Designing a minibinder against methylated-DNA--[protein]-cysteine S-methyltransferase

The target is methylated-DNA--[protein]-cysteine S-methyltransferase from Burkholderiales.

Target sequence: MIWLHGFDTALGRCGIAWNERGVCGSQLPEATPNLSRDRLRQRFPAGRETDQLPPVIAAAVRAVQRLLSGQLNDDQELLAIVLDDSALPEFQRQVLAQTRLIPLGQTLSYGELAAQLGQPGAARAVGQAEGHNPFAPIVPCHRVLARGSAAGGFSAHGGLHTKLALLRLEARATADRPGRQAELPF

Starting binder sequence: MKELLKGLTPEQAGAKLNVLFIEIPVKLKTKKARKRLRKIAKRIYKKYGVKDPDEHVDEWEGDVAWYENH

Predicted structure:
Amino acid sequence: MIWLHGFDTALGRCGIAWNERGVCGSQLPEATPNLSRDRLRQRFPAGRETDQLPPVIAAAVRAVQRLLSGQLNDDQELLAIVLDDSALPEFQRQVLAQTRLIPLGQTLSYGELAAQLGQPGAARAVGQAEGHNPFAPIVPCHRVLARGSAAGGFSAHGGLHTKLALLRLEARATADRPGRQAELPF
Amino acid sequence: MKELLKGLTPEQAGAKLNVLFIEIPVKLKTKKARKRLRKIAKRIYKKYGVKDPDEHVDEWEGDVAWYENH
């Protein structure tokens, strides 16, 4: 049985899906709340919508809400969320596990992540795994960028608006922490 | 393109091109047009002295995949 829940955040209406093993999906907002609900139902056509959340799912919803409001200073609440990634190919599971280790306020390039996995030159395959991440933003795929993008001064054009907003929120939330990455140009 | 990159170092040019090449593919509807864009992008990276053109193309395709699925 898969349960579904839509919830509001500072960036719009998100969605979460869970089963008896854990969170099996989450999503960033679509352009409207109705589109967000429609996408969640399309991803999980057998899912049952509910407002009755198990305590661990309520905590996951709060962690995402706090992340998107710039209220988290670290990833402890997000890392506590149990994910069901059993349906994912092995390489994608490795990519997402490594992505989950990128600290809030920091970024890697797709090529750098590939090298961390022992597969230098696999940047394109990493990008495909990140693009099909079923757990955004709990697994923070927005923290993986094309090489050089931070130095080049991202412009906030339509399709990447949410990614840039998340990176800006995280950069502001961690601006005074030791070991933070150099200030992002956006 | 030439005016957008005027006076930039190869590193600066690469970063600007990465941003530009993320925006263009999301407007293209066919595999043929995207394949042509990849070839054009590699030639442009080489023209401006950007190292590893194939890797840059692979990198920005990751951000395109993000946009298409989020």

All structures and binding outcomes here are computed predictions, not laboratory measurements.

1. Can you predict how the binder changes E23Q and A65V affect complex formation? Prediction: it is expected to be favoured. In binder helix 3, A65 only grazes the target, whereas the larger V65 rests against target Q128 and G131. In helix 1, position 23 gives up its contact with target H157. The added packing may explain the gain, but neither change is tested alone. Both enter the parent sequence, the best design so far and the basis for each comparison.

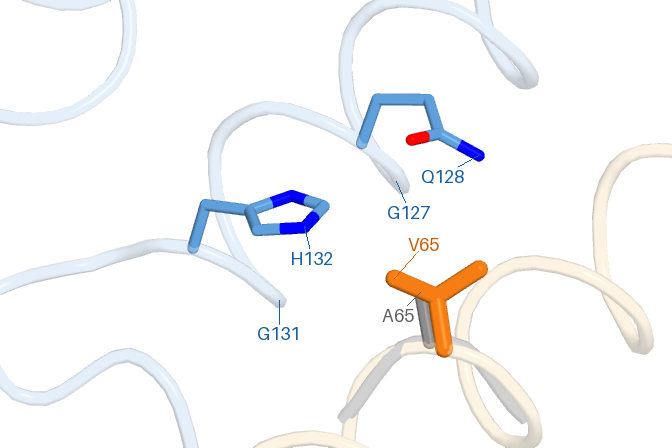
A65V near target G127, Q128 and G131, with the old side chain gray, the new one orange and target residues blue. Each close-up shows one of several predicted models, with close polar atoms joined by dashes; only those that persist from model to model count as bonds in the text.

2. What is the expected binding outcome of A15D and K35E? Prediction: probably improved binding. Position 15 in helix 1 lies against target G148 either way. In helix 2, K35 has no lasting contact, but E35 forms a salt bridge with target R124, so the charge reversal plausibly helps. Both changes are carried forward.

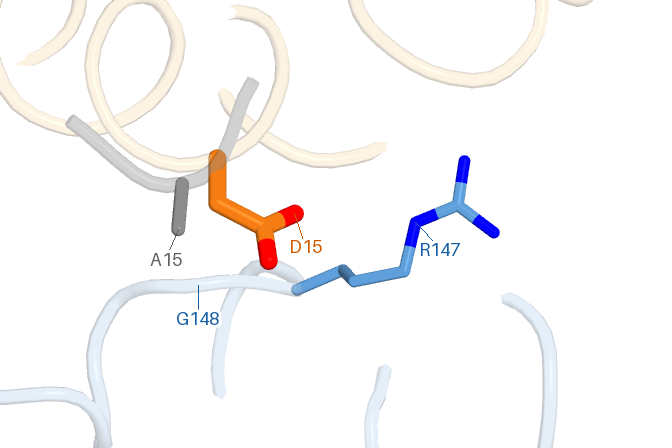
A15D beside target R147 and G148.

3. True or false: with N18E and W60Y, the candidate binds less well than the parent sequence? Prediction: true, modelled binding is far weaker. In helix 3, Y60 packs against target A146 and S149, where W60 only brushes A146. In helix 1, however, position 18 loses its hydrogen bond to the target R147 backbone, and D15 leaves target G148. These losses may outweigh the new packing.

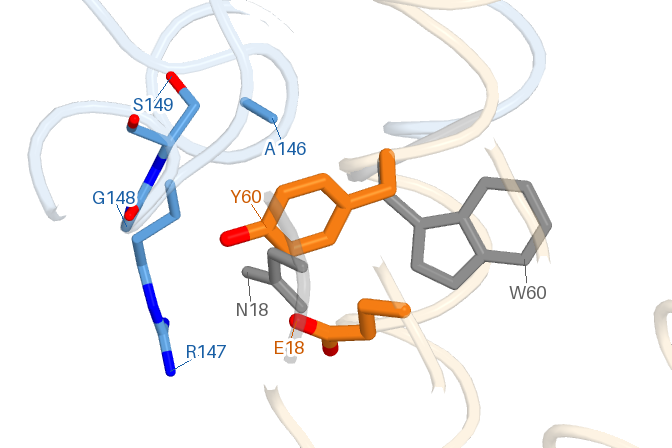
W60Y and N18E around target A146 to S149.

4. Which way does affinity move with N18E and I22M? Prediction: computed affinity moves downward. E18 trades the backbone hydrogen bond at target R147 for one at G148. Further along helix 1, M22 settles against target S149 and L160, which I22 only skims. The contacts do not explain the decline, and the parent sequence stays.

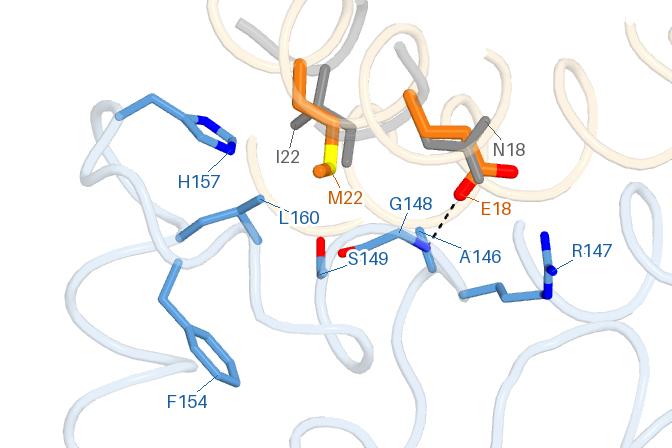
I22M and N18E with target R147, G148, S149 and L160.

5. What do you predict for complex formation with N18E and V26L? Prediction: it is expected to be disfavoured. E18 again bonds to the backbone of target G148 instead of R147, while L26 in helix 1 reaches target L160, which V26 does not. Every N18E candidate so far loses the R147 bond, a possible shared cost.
==
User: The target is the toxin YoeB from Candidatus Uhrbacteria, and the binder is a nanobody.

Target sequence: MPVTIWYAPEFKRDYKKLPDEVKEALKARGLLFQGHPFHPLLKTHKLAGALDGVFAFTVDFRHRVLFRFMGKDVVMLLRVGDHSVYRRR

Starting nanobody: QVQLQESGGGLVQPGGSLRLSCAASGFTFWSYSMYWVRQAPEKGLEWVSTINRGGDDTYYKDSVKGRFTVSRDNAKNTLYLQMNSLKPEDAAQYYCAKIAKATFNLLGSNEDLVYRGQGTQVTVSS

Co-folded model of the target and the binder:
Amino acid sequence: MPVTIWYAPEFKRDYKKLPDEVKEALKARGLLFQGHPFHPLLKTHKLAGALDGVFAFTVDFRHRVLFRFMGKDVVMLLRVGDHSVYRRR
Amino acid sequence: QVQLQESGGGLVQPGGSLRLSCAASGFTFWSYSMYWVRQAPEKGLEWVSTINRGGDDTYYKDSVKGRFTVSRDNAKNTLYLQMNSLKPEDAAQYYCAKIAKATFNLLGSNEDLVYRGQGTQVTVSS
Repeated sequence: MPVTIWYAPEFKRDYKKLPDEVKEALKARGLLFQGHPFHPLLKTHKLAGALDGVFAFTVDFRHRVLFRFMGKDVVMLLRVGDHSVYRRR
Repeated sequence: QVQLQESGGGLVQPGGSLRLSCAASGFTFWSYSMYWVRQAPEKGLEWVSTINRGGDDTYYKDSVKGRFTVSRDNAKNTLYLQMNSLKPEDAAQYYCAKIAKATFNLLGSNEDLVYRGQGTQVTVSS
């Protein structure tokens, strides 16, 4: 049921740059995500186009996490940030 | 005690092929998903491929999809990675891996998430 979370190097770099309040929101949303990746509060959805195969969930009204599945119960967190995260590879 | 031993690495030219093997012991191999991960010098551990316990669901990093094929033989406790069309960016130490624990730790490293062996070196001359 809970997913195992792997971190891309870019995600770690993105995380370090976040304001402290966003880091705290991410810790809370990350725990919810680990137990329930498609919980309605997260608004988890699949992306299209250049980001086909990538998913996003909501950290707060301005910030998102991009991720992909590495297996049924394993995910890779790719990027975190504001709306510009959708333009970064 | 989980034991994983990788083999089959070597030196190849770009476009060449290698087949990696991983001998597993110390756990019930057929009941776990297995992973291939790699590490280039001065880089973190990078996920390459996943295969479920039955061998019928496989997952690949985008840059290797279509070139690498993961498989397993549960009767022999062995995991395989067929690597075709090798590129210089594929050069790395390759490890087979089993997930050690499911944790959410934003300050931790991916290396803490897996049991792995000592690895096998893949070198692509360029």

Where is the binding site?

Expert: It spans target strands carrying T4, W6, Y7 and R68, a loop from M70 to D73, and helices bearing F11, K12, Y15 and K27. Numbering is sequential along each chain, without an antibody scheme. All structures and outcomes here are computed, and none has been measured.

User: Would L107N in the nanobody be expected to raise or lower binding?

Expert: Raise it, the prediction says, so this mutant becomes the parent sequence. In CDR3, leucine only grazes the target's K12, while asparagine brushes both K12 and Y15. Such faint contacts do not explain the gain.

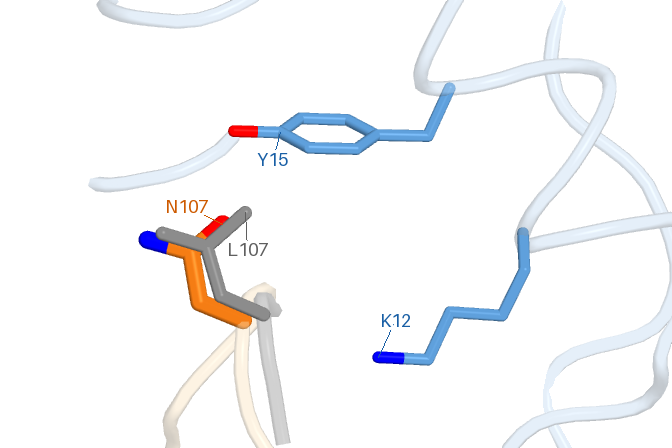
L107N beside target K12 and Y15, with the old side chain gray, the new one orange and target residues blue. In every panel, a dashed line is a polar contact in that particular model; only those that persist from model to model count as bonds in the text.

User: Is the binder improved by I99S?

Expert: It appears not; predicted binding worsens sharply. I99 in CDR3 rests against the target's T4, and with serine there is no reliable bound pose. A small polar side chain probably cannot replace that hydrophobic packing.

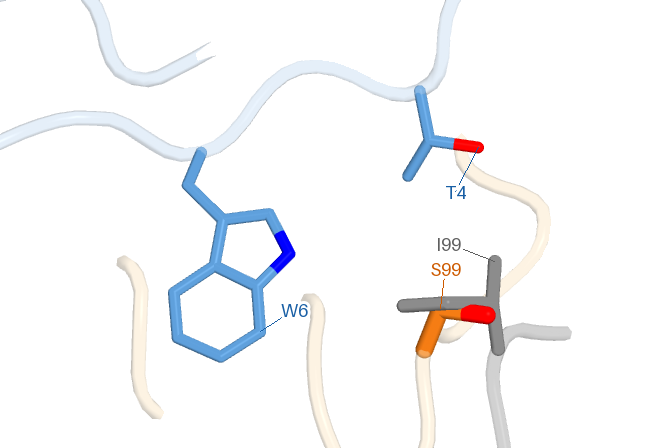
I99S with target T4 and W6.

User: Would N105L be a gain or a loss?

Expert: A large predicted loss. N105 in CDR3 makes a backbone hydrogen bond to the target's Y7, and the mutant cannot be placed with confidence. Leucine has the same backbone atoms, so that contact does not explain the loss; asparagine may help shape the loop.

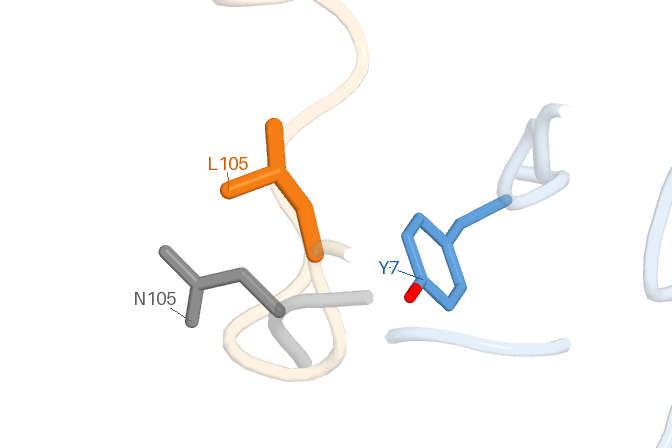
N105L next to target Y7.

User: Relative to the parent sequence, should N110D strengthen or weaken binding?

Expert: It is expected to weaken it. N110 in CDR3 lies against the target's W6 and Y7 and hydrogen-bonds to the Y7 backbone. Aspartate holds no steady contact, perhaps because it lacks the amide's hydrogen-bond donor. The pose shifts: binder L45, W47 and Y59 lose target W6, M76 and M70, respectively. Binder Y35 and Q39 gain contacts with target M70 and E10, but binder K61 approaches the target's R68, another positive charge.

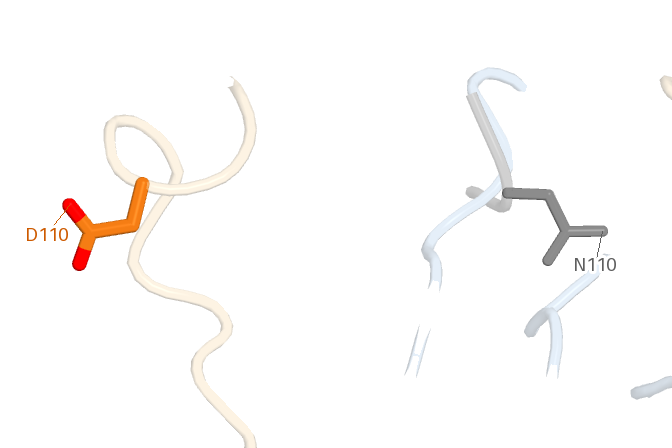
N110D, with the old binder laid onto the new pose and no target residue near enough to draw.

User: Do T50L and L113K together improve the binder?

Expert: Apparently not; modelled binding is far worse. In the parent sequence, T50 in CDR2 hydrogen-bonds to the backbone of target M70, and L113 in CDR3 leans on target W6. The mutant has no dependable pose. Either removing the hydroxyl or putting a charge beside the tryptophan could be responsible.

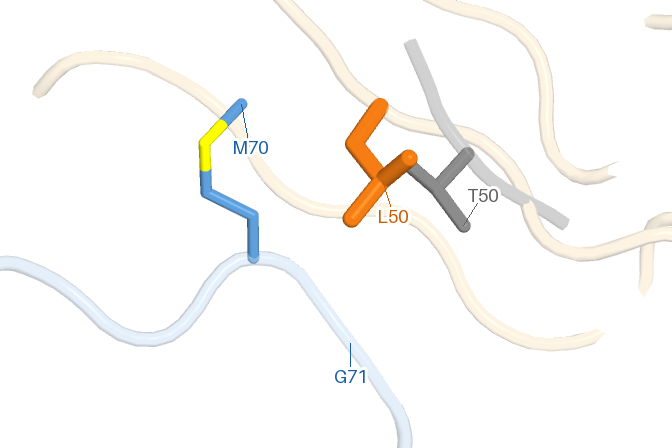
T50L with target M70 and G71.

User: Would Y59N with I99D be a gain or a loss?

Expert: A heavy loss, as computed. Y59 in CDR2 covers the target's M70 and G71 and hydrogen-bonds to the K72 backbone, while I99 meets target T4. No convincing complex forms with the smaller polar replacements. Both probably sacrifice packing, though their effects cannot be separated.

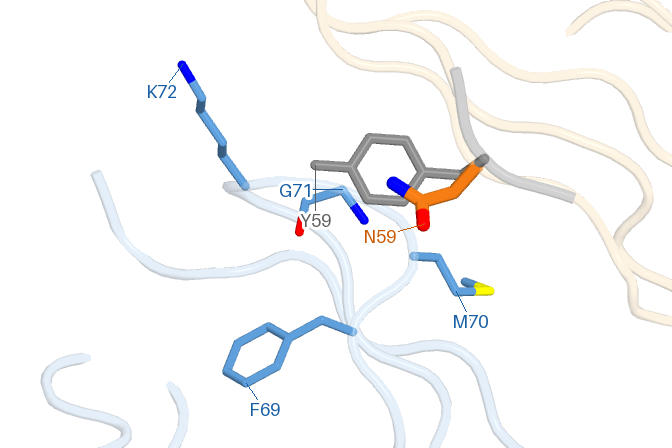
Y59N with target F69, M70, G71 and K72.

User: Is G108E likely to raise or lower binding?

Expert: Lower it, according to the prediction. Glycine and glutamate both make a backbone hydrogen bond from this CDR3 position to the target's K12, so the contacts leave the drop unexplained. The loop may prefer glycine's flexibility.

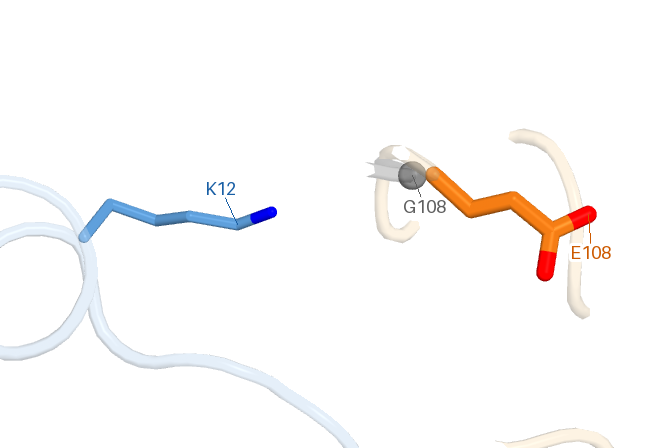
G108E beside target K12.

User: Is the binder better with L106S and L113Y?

• Activity
All that is wanted is the lines above between the one containing "Expert: Lower it, according" and the one containing "User: Is the binder better", inclusive, restated word for word, with pictures omitted.

• Result of the task
Expert: Lower it, according to the prediction. Glycine and glutamate both make a backbone hydrogen bond from this CDR3 position to the target's K12, so the contacts leave the drop unexplained. The loop may prefer glycine's flexibility.

G108E beside target K12.

User: Is the binder better with L106S and L113Y?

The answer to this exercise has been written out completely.